▶ Work instructions:
Your task is to copy every line of the entries that holds the word "lies".

▶ Dataset records:
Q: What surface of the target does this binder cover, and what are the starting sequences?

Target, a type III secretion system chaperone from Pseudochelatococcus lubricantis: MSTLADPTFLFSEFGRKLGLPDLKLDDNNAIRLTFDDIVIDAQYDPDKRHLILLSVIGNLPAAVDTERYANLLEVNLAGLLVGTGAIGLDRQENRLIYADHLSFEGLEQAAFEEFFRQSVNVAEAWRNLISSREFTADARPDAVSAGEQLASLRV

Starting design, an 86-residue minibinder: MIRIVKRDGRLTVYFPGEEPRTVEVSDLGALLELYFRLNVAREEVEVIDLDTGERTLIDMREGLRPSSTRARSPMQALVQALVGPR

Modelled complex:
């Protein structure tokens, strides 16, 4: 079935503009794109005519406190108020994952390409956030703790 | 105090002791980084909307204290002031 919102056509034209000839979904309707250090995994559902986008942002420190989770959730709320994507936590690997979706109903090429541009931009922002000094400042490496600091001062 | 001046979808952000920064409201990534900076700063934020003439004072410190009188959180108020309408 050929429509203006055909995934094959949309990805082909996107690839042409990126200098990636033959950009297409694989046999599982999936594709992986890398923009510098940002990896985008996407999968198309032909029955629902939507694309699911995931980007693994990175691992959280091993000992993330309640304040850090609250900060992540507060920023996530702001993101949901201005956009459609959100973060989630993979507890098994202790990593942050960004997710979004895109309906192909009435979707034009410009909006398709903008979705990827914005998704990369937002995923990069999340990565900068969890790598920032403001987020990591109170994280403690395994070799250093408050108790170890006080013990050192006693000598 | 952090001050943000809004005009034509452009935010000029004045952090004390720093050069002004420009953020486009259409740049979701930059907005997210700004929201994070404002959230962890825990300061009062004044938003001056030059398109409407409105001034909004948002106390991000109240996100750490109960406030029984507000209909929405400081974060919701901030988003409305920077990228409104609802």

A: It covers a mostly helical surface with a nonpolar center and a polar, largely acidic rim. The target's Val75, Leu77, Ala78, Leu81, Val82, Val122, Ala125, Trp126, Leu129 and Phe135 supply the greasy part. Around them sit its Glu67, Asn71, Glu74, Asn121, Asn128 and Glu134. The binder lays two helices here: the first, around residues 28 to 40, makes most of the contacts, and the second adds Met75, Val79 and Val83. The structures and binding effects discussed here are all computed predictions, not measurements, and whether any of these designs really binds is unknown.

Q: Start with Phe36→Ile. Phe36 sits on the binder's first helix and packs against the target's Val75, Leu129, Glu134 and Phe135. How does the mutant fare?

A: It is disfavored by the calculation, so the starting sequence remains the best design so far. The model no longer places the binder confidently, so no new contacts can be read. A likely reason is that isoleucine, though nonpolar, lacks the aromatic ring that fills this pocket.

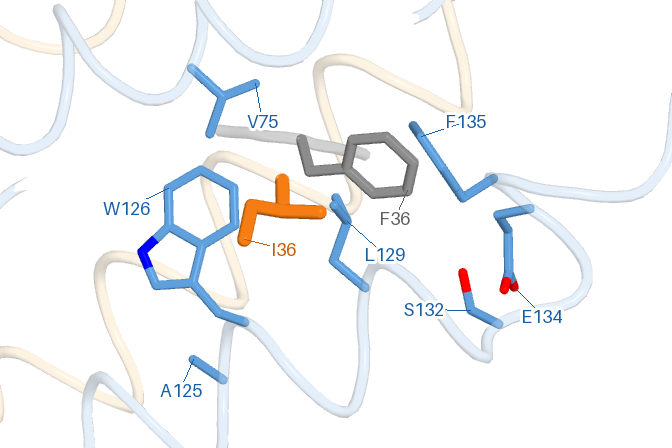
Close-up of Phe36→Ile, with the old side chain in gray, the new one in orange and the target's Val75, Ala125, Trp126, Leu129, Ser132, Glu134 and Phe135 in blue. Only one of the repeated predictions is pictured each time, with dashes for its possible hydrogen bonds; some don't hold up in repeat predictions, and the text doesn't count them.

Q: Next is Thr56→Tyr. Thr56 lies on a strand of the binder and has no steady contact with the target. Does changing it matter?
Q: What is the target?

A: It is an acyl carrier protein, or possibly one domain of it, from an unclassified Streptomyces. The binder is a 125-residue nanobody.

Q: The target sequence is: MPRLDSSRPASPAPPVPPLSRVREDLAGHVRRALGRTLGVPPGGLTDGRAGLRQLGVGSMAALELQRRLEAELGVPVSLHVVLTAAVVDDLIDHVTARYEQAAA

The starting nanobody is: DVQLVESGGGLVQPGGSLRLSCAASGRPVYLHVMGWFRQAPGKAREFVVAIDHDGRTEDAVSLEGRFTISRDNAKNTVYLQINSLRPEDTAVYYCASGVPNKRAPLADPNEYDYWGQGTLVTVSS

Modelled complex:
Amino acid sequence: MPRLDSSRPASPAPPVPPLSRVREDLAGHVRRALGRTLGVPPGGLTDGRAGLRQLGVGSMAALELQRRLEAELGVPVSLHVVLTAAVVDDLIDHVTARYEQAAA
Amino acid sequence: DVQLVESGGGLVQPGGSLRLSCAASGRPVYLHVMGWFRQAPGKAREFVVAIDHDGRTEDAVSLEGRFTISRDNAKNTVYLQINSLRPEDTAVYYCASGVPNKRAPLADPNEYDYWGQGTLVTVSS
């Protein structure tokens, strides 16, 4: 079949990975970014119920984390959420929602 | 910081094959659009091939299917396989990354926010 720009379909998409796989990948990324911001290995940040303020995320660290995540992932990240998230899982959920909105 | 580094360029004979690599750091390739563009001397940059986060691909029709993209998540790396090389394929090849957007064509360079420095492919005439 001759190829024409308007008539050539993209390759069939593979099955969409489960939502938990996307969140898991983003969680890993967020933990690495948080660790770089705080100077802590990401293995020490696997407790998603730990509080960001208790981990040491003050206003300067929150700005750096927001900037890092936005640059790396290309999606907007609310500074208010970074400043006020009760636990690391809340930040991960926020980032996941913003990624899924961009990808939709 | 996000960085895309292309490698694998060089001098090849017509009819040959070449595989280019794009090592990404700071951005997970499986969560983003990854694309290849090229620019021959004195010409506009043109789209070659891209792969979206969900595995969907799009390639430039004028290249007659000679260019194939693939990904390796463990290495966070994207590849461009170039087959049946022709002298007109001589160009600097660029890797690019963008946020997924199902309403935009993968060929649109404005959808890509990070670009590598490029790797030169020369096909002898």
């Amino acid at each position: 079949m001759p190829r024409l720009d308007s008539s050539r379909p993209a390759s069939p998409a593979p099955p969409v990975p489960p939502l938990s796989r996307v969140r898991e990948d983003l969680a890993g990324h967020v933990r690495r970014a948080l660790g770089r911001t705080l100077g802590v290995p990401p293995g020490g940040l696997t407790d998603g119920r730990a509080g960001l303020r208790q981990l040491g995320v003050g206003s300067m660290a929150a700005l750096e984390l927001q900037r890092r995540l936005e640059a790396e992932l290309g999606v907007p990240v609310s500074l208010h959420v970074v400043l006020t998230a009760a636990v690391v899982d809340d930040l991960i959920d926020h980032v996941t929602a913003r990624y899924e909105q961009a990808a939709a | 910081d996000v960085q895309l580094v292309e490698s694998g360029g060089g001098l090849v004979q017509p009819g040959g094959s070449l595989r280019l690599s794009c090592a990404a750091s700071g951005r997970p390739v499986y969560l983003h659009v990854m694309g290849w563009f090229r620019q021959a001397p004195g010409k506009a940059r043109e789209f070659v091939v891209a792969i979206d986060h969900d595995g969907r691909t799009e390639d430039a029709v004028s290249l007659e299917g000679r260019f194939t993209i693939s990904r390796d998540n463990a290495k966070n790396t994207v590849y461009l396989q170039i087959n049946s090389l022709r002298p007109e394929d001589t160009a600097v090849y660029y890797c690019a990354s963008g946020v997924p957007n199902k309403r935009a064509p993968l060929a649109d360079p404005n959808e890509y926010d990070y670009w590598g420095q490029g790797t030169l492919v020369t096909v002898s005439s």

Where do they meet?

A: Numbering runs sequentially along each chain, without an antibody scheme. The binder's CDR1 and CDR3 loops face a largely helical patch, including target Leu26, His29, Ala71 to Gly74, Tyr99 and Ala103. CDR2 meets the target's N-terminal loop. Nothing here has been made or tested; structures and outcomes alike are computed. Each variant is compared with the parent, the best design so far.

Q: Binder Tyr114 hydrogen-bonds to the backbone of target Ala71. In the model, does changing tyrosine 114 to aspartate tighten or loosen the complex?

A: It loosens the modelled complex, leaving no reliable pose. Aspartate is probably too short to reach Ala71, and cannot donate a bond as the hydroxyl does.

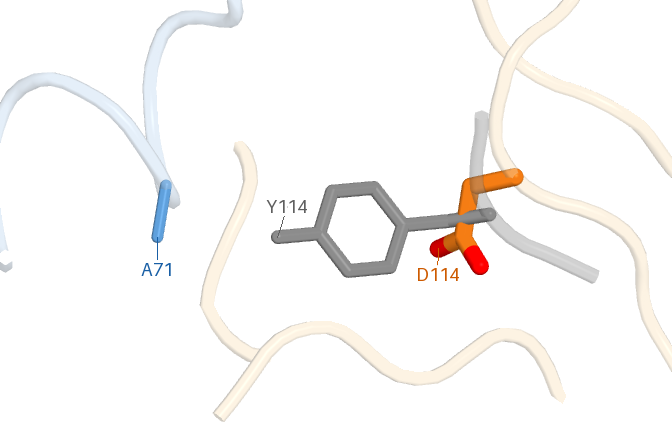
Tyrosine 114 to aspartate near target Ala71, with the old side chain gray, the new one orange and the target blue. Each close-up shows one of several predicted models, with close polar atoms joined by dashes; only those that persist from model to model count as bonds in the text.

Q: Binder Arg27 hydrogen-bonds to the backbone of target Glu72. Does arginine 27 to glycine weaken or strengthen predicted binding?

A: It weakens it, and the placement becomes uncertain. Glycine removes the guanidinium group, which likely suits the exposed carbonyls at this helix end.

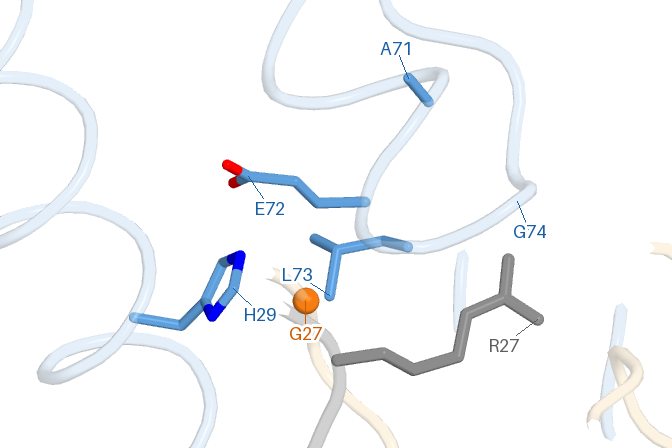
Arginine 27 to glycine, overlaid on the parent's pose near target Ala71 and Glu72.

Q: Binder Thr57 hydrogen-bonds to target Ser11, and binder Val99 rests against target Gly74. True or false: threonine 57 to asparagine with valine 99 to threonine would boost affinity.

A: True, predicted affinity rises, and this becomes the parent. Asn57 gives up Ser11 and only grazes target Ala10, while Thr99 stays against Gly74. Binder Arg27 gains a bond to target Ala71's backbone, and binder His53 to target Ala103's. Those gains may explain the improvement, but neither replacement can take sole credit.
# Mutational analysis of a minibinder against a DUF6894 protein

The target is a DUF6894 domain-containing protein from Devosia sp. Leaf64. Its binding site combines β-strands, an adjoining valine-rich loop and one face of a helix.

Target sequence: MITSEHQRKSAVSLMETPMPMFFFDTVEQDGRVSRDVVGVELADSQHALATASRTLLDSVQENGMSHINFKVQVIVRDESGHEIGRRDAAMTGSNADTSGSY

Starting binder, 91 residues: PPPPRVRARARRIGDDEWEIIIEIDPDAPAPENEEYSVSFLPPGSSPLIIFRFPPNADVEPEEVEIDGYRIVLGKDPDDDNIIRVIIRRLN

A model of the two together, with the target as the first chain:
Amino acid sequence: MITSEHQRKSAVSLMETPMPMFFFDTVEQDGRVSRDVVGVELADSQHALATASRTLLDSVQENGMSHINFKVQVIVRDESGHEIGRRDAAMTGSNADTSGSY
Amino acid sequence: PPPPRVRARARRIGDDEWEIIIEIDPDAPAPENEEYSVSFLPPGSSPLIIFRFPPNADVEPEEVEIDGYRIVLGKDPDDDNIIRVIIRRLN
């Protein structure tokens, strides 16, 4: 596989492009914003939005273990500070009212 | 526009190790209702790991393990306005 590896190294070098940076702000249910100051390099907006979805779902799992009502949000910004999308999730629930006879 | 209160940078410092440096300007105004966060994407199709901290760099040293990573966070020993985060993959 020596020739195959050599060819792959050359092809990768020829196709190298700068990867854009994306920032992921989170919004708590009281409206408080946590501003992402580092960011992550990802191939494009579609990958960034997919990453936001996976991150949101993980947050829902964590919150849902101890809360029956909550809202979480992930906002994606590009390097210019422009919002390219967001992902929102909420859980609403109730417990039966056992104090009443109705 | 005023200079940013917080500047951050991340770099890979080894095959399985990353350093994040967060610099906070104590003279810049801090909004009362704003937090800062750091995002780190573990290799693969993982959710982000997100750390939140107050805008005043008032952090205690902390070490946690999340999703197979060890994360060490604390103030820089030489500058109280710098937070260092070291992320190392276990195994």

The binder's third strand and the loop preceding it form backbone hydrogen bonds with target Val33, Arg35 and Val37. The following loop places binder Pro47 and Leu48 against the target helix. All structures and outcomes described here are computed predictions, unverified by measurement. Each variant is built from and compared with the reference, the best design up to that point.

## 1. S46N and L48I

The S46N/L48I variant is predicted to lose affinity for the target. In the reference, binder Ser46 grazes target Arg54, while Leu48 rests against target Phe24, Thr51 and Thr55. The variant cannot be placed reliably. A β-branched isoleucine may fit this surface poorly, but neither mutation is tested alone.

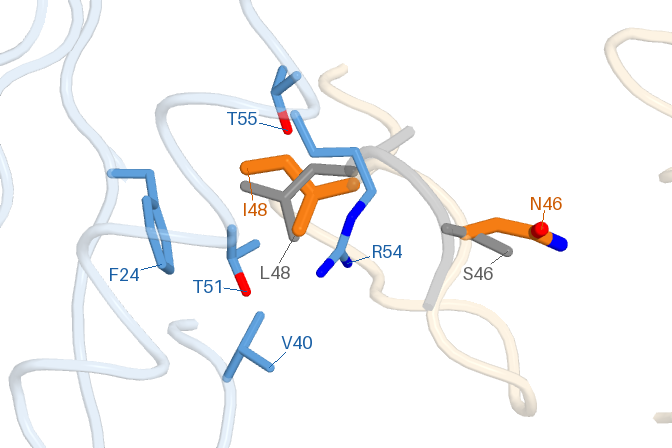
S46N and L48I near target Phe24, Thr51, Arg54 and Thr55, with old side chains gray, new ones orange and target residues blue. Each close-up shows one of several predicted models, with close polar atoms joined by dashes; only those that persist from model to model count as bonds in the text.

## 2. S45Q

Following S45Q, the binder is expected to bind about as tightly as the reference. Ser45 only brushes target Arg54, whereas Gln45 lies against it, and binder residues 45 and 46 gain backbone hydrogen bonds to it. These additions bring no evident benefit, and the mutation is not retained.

▶ Answer to this problem:
Q: Next is Thr56→Tyr. Thr56 lies on a strand of the binder and has no steady contact with the target. Does changing it matter?
Following S45Q, the binder is expected to bind about as tightly as the reference. Ser45 only brushes target Arg54, whereas Gln45 lies against it, and binder residues 45 and 46 gain backbone hydrogen bonds to it. These additions bring no evident benefit, and the mutation is not retained.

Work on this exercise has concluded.